Dataset excerpts:
►
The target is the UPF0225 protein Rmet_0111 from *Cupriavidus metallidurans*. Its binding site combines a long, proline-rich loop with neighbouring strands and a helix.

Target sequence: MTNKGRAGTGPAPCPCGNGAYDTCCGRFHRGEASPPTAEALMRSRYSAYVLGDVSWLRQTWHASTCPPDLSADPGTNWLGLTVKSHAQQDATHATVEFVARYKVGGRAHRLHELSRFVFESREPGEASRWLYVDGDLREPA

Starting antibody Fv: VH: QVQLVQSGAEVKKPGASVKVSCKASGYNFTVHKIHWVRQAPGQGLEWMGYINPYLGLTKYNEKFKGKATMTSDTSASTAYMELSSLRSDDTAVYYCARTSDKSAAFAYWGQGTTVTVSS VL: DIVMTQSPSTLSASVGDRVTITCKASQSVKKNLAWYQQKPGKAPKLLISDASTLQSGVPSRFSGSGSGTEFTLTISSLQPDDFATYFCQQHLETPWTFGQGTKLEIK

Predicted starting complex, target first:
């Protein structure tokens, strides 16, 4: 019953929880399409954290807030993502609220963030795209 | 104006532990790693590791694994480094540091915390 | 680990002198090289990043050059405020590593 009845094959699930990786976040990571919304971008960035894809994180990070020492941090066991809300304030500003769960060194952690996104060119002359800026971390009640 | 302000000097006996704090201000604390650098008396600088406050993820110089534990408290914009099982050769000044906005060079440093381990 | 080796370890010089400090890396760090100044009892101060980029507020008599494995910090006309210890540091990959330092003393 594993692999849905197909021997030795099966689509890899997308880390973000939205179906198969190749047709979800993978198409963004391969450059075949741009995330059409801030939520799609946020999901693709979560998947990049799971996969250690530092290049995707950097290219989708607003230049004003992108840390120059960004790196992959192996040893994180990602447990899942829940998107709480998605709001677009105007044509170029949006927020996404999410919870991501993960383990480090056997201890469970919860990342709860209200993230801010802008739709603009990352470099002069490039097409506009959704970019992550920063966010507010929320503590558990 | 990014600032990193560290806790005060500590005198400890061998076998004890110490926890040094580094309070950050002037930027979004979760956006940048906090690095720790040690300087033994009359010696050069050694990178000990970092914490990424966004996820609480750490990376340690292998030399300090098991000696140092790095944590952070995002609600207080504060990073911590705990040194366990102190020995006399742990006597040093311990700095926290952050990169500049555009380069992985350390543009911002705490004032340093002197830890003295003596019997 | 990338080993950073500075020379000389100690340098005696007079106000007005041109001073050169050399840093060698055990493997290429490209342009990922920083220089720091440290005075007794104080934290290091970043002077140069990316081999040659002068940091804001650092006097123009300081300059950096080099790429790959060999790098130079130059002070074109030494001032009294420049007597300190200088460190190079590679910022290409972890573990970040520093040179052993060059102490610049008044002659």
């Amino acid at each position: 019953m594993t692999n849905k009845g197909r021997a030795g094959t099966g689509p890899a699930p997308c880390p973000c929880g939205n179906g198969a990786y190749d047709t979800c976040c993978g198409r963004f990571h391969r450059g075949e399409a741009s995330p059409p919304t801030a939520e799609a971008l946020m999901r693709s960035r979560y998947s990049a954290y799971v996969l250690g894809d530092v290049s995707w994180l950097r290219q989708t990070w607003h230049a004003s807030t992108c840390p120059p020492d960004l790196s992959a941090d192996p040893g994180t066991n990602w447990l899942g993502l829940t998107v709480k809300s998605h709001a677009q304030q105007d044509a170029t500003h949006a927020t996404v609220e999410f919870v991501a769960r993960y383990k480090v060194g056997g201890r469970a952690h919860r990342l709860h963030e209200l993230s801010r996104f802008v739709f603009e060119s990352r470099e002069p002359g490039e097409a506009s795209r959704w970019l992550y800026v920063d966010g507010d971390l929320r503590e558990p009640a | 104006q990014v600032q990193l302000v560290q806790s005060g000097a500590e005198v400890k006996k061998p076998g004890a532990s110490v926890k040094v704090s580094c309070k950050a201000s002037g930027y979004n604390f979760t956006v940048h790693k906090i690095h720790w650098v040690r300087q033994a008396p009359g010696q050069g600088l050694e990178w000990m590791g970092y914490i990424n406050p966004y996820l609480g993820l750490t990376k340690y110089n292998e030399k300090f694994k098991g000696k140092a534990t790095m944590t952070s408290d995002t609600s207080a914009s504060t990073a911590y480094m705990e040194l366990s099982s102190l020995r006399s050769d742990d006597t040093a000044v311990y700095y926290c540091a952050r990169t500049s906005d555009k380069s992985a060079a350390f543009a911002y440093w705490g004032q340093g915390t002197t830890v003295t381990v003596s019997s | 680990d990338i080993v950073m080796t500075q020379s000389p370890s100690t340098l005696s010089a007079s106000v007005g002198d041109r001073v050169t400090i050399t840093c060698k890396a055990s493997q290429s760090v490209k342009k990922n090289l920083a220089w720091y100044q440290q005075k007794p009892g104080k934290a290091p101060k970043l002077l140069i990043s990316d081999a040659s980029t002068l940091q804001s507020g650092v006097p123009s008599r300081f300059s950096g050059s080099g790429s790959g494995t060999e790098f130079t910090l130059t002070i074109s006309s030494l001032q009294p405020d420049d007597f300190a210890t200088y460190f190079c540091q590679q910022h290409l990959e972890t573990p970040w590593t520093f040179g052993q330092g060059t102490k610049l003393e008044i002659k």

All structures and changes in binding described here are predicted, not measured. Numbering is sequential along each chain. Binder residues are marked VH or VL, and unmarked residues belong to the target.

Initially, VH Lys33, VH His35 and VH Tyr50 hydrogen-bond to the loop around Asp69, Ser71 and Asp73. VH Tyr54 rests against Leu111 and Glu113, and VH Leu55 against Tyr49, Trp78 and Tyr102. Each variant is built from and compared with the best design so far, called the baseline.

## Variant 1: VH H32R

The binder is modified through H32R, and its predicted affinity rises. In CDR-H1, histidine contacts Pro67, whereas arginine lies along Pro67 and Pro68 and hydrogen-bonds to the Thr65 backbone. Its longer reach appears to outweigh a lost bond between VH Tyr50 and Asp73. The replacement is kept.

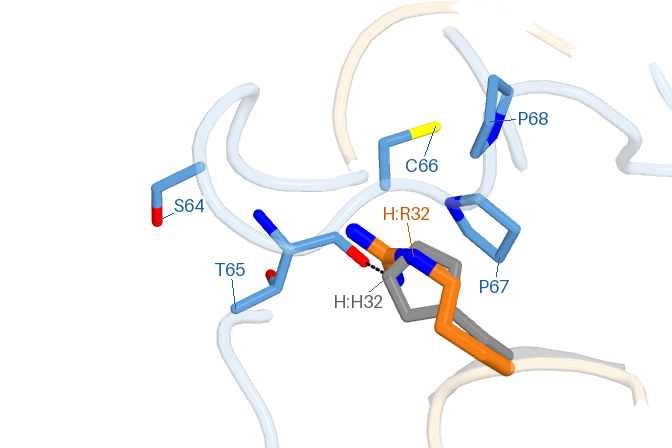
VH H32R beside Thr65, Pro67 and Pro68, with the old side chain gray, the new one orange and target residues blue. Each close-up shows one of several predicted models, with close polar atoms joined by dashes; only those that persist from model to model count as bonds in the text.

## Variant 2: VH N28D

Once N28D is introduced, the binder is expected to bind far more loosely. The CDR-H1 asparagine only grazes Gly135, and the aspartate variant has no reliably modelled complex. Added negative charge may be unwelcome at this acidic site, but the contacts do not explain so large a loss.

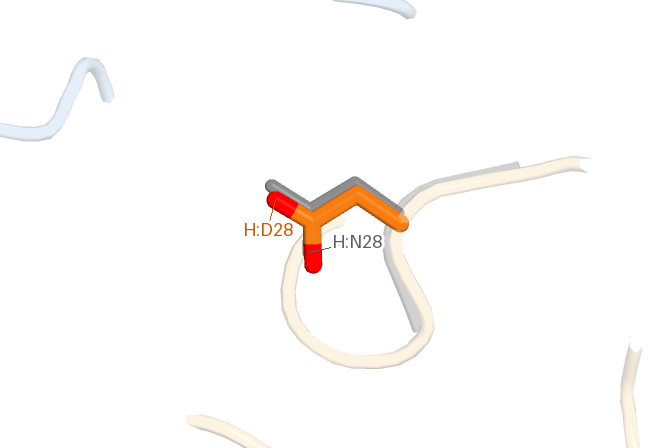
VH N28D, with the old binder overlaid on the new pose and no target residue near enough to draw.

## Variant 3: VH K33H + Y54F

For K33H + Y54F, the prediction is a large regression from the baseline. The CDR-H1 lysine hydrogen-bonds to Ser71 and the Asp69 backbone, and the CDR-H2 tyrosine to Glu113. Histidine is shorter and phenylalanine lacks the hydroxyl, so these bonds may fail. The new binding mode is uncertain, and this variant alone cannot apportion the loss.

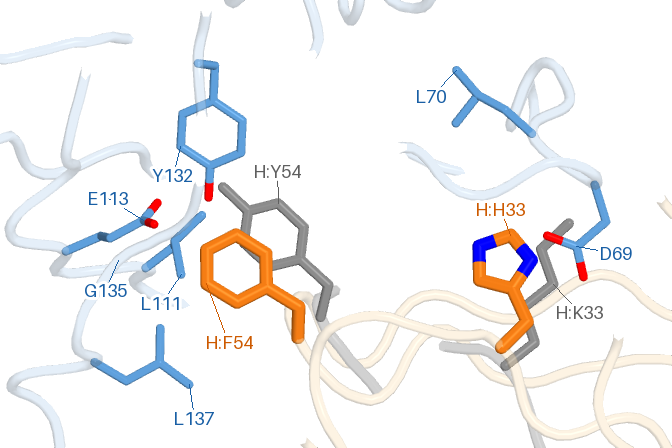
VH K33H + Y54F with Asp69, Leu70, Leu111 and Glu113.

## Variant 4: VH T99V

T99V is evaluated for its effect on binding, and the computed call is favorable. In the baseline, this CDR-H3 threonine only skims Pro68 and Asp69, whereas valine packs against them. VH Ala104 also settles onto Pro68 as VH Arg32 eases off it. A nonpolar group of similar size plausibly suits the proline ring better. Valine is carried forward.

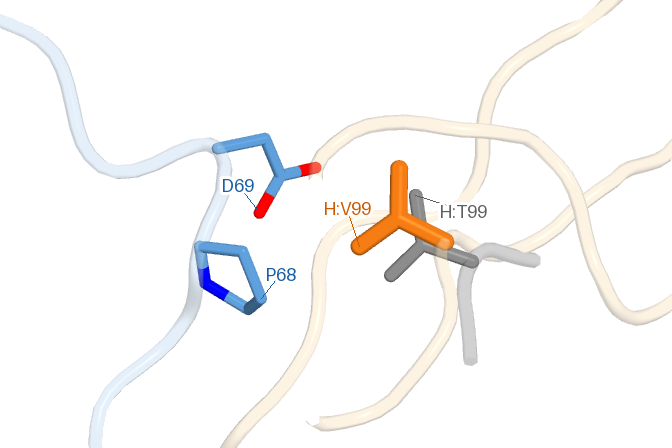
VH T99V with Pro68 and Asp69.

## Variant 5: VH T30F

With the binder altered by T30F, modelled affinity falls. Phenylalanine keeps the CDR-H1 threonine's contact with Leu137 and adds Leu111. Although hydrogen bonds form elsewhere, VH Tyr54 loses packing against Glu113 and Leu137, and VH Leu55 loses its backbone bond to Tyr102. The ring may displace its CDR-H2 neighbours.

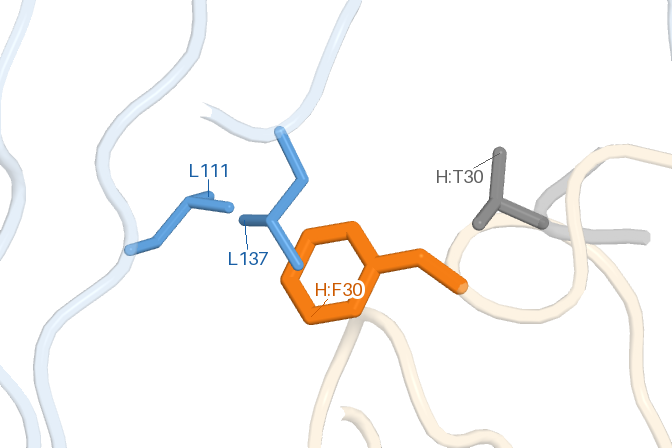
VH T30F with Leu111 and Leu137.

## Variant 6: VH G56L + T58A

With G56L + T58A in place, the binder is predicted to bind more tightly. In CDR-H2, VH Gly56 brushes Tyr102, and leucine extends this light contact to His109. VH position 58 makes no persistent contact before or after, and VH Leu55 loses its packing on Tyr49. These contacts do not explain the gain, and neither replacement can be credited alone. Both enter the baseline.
◄
Task to complete: Word for word, repeat only the lines from the line containing "VH T99V with Pro68 and Asp69." through the end of the data, without any pictures.

Completed exercise:
VH T99V with Pro68 and Asp69.

## Variant 5: VH T30F

With the binder altered by T30F, modelled affinity falls. Phenylalanine keeps the CDR-H1 threonine's contact with Leu137 and adds Leu111. Although hydrogen bonds form elsewhere, VH Tyr54 loses packing against Glu113 and Leu137, and VH Leu55 loses its backbone bond to Tyr102. The ring may displace its CDR-H2 neighbours.

VH T30F with Leu111 and Leu137.

## Variant 6: VH G56L + T58A

With G56L + T58A in place, the binder is predicted to bind more tightly. In CDR-H2, VH Gly56 brushes Tyr102, and leucine extends this light contact to His109. VH position 58 makes no persistent contact before or after, and VH Leu55 loses its packing on Tyr49. These contacts do not explain the gain, and neither replacement can be credited alone. Both enter the baseline.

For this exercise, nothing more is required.